Bush Senior did nothing as Saddam moved in and slaughtered them. The tragedy is that all it would have taken is a show of force on our part in support of the rebels, and Saddam's officers would have toppled him. Only when it became clear that we would do nothing did it become impossible for any high-ranking officials to take action. For the price of the relatively easy military action that would have made Saddam turn his troops around and leave the Shiite south, we could have gotten rid of him then -- and had grateful friends, perhaps, in the Shiite south.

That is part of our track record: Two times we persuaded people to commit themselves to action against oppressive enemies, only to abandon them. Do you think that would-be rebels in Iran and Syria and North Korea don't remember those lessons?
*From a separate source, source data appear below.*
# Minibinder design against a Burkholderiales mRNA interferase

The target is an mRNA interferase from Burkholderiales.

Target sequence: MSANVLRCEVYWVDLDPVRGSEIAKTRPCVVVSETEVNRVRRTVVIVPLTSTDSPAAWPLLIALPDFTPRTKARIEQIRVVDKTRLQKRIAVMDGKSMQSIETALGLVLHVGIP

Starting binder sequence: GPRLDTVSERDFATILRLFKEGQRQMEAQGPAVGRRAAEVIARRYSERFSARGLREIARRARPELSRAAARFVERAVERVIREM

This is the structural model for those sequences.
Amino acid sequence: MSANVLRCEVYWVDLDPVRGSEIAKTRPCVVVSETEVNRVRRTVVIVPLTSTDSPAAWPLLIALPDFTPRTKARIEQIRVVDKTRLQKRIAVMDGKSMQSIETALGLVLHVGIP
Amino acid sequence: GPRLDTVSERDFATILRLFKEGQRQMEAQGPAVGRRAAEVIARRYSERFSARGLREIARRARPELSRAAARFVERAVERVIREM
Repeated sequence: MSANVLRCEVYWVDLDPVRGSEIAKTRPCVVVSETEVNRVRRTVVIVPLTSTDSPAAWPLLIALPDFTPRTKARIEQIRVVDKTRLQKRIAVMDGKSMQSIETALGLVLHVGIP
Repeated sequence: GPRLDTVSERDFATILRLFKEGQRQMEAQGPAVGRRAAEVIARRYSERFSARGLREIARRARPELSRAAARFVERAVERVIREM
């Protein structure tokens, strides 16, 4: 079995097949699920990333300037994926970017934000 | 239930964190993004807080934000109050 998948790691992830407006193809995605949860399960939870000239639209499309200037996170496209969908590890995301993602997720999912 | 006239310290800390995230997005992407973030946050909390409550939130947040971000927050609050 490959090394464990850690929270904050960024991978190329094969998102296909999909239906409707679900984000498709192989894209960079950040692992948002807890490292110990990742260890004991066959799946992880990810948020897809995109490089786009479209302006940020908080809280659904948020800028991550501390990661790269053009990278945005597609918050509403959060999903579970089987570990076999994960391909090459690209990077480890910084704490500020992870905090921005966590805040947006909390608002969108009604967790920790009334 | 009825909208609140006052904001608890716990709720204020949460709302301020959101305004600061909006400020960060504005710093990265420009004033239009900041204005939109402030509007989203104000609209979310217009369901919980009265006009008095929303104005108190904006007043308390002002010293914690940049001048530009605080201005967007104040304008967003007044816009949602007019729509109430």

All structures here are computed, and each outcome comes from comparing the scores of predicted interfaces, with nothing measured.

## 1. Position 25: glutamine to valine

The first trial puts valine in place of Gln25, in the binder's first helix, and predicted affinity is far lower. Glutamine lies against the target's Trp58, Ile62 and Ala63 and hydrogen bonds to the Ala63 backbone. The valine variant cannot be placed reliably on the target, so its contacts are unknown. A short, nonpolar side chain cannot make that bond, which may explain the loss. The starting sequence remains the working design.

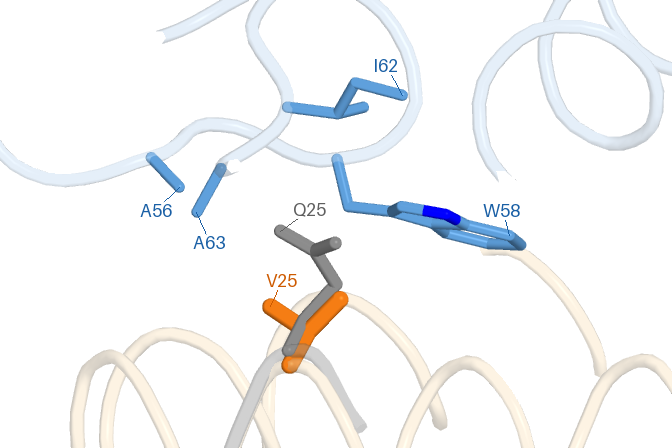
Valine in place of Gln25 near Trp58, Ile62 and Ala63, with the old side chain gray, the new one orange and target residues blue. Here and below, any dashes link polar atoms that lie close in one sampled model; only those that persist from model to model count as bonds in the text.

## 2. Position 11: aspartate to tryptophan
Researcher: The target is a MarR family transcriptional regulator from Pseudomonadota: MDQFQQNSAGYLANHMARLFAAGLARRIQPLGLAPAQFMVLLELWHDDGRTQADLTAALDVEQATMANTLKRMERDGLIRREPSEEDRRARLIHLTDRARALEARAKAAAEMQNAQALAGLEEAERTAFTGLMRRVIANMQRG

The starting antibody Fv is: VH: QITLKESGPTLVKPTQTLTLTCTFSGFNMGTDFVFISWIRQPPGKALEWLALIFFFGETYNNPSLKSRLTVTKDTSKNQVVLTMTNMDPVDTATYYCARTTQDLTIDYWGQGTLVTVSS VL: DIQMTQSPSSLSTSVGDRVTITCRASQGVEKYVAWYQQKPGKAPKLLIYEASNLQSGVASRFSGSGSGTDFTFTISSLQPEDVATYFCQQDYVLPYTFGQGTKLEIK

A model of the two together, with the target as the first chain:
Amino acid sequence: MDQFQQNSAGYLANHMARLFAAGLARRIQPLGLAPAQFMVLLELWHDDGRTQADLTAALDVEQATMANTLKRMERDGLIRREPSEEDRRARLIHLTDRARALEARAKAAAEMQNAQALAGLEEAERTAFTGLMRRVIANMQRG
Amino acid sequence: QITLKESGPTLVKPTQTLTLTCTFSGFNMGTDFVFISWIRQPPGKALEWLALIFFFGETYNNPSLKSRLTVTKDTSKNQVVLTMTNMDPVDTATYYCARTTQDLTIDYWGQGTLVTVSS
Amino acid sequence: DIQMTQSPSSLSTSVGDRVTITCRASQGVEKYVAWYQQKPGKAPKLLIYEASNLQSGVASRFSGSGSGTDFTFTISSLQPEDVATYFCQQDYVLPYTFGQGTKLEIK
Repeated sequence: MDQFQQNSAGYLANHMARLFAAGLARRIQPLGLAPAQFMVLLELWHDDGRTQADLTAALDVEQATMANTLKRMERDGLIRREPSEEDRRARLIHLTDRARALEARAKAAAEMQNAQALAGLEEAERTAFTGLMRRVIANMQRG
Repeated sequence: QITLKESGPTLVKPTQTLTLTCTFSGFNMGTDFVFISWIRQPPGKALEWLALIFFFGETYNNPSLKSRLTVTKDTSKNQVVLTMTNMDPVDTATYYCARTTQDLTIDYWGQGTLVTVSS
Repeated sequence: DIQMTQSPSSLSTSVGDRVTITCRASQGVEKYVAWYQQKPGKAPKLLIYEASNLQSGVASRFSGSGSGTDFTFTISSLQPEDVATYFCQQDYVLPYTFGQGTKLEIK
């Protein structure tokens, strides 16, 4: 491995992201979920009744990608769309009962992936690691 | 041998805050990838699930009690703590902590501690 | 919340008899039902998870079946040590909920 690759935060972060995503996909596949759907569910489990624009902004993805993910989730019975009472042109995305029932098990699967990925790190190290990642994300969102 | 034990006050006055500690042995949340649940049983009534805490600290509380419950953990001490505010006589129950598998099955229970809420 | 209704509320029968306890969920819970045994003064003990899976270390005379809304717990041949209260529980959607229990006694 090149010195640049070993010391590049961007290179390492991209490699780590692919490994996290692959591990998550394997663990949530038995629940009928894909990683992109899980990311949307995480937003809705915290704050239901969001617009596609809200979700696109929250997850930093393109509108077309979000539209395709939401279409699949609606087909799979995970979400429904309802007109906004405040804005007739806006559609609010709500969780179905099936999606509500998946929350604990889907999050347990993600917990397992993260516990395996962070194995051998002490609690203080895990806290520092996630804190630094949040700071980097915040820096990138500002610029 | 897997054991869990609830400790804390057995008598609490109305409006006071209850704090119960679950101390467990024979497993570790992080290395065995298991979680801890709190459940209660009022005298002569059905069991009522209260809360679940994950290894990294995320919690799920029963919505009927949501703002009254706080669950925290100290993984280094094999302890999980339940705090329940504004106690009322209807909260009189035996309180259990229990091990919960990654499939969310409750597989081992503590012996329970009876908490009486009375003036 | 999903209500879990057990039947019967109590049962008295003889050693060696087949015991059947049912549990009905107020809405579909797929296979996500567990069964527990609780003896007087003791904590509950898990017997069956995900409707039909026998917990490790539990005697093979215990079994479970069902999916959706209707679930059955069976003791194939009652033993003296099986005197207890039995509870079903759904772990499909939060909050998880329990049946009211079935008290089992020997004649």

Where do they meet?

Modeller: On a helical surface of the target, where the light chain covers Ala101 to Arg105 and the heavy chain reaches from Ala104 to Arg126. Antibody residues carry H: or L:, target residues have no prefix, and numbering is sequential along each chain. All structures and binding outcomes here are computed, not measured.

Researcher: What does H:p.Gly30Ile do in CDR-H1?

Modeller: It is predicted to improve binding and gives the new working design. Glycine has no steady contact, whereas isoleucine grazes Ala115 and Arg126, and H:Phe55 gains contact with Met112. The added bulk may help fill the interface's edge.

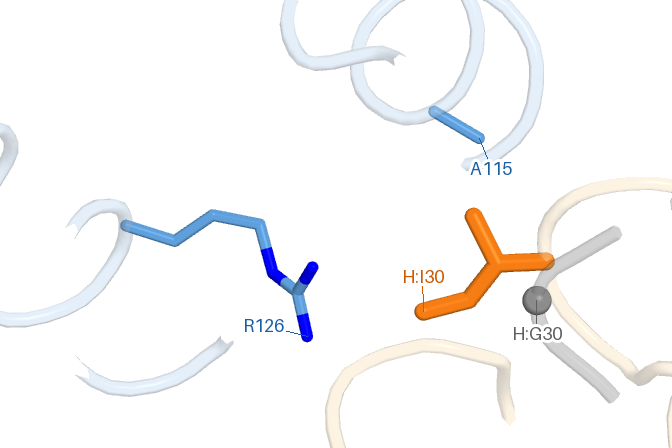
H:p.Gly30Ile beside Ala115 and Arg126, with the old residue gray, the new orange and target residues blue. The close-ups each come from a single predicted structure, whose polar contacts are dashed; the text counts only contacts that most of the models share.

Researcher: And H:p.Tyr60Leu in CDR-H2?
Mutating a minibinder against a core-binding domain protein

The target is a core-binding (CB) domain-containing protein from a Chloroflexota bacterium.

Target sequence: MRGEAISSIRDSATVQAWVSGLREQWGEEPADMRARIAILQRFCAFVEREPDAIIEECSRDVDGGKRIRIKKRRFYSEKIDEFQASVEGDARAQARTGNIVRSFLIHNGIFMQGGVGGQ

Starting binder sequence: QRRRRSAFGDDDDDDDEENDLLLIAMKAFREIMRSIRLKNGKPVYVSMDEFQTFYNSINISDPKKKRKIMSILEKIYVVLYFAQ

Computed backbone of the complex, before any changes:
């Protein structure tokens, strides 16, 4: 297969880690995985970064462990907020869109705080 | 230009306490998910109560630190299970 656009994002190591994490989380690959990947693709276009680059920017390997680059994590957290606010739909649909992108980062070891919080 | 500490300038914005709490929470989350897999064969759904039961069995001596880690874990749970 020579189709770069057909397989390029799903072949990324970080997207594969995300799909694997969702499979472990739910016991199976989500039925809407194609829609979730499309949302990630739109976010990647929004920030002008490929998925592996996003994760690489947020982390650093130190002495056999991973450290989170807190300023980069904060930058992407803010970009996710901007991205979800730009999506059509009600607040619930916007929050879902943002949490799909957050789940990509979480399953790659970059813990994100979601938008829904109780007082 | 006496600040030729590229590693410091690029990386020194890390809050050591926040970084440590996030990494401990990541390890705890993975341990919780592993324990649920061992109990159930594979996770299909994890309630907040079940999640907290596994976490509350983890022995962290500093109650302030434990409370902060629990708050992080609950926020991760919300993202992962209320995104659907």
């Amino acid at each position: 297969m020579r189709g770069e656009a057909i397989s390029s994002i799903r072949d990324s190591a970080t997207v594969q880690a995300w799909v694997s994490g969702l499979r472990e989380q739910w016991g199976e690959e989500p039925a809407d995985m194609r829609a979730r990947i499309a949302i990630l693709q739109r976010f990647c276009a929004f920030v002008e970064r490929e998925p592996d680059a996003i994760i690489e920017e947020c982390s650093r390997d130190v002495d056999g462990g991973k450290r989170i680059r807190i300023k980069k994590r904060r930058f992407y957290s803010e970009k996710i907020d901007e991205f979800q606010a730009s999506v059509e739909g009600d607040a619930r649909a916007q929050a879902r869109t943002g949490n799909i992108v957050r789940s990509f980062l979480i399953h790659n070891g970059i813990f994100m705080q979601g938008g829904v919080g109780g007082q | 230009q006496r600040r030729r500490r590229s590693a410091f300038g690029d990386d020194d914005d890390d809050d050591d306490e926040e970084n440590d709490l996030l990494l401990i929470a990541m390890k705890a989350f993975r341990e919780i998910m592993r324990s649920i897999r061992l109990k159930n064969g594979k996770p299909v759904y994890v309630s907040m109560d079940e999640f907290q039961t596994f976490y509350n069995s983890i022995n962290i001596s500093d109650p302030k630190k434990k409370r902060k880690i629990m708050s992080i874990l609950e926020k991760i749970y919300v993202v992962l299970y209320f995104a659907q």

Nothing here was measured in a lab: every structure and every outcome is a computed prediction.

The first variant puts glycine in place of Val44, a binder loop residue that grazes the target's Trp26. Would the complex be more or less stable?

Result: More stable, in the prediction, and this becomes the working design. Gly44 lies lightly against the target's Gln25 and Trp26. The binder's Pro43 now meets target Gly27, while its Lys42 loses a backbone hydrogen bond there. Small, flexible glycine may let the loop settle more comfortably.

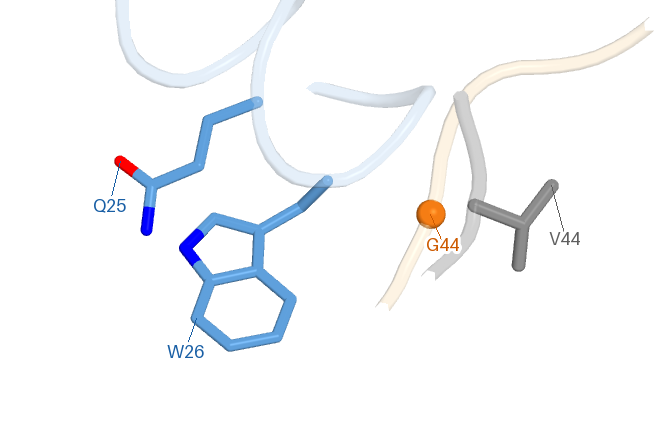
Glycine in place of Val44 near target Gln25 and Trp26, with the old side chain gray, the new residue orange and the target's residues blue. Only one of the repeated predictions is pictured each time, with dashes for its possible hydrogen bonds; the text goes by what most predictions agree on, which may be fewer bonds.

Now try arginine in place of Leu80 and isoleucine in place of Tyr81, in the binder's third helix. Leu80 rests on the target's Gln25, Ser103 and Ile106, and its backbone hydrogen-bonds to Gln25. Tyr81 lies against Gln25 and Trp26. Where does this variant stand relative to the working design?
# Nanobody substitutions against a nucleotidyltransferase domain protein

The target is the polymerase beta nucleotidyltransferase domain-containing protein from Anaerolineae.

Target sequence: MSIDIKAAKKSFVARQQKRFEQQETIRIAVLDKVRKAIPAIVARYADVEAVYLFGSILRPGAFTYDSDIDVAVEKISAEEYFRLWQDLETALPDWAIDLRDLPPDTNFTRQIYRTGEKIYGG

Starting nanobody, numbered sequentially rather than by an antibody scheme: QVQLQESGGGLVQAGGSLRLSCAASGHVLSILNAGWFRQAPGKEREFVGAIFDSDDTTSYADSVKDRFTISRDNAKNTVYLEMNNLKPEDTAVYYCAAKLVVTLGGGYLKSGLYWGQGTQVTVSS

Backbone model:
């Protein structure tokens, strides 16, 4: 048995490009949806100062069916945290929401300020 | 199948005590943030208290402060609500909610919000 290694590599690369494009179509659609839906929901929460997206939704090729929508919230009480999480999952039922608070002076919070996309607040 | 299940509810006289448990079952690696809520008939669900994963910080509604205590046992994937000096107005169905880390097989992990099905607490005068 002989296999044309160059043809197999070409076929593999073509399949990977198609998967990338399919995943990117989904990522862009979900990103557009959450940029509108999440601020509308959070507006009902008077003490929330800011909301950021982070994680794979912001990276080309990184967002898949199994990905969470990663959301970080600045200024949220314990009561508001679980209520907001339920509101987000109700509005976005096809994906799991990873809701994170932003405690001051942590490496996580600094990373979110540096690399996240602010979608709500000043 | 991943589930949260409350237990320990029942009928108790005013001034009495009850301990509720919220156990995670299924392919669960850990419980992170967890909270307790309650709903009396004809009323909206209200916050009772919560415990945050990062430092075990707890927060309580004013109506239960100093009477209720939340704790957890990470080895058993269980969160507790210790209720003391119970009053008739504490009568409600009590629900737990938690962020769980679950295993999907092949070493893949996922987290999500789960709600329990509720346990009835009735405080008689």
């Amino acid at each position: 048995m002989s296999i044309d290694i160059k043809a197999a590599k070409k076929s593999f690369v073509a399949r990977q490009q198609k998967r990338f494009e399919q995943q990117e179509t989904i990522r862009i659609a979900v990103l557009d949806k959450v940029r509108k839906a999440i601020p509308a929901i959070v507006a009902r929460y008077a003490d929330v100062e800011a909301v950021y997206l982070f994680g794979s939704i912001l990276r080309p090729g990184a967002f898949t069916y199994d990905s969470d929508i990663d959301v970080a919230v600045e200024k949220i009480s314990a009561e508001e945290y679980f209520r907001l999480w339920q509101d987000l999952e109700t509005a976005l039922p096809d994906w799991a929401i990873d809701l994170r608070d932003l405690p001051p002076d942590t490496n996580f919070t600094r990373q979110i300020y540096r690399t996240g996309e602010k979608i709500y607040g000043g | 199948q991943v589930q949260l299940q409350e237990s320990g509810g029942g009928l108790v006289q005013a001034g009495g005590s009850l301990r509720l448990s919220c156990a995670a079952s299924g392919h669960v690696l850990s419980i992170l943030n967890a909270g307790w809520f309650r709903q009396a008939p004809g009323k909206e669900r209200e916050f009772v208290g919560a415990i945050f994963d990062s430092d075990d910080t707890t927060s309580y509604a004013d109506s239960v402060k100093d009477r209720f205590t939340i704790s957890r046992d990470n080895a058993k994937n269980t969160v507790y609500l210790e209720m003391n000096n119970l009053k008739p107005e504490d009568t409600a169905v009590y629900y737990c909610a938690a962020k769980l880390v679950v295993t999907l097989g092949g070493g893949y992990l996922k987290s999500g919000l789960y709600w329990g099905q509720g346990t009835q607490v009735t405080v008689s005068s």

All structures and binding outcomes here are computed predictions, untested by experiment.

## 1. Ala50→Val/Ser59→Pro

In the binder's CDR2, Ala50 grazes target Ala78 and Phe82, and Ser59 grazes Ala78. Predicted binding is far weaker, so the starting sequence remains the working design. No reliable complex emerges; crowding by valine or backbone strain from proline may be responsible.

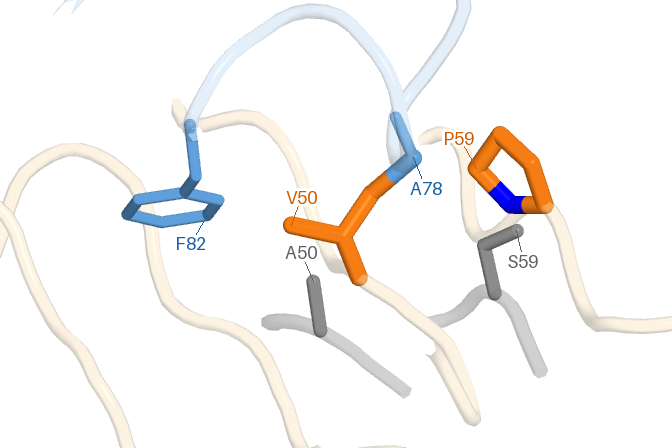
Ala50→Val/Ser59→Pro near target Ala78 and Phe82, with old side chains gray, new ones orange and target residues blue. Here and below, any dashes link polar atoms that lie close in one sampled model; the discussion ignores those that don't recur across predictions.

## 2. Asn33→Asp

That's what the Democrats stand for. Don't let them win. If you have doubts about President Bush's strategy, read Card's whole piece; it is a brilliant defense that I wish the President would make for himself.

Update 2:

Thanks to WorldNetDaily for the link!

Saddam Hussein has been sentenced to die by hanging. If anyone deserves death, it's Saddam, so I hope there aren't too many tears shed by leftist "pacifists" who opposed the invasion and continue to share common cause with the fallen dictator.

A defiant Saddam Hussein shrugged off a possible death sentence, saying he would die without fear and the U.S. occupiers of his country would leave humiliated like they did in Vietnam, his lawyers said on Saturday.

They said a jovial and highly spirited Saddam chatted with them for more than three hours about the violence in Iraq and mounting U.S. losses just hours before an expected death sentence on Sunday in his trial for crimes against humanity.

The prospect of the sentence appeared to be the least of his concerns, they said, his focus instead being on the insurgency and the rising U.S. death toll.

"He was totally unconcerned about the verdict. In fact there was derision about the court and this farce," Khalil al-Dulaimi, the defense team's chief lawyer told Reuters by telephone from Baghdad.

It's so strange that Saddam Hussein and American leftists seem to share the same hopes and dreams. I just can't figure it out.

Fortunately, it sounds like Saddam was a little more shaken after the sentence was handed down than he wanted to appear beforehand.

Angry, shaking and defiant, Saddam Hussein was sentenced to death this morning by hanging for ordering the massacre of Iraqi civilians.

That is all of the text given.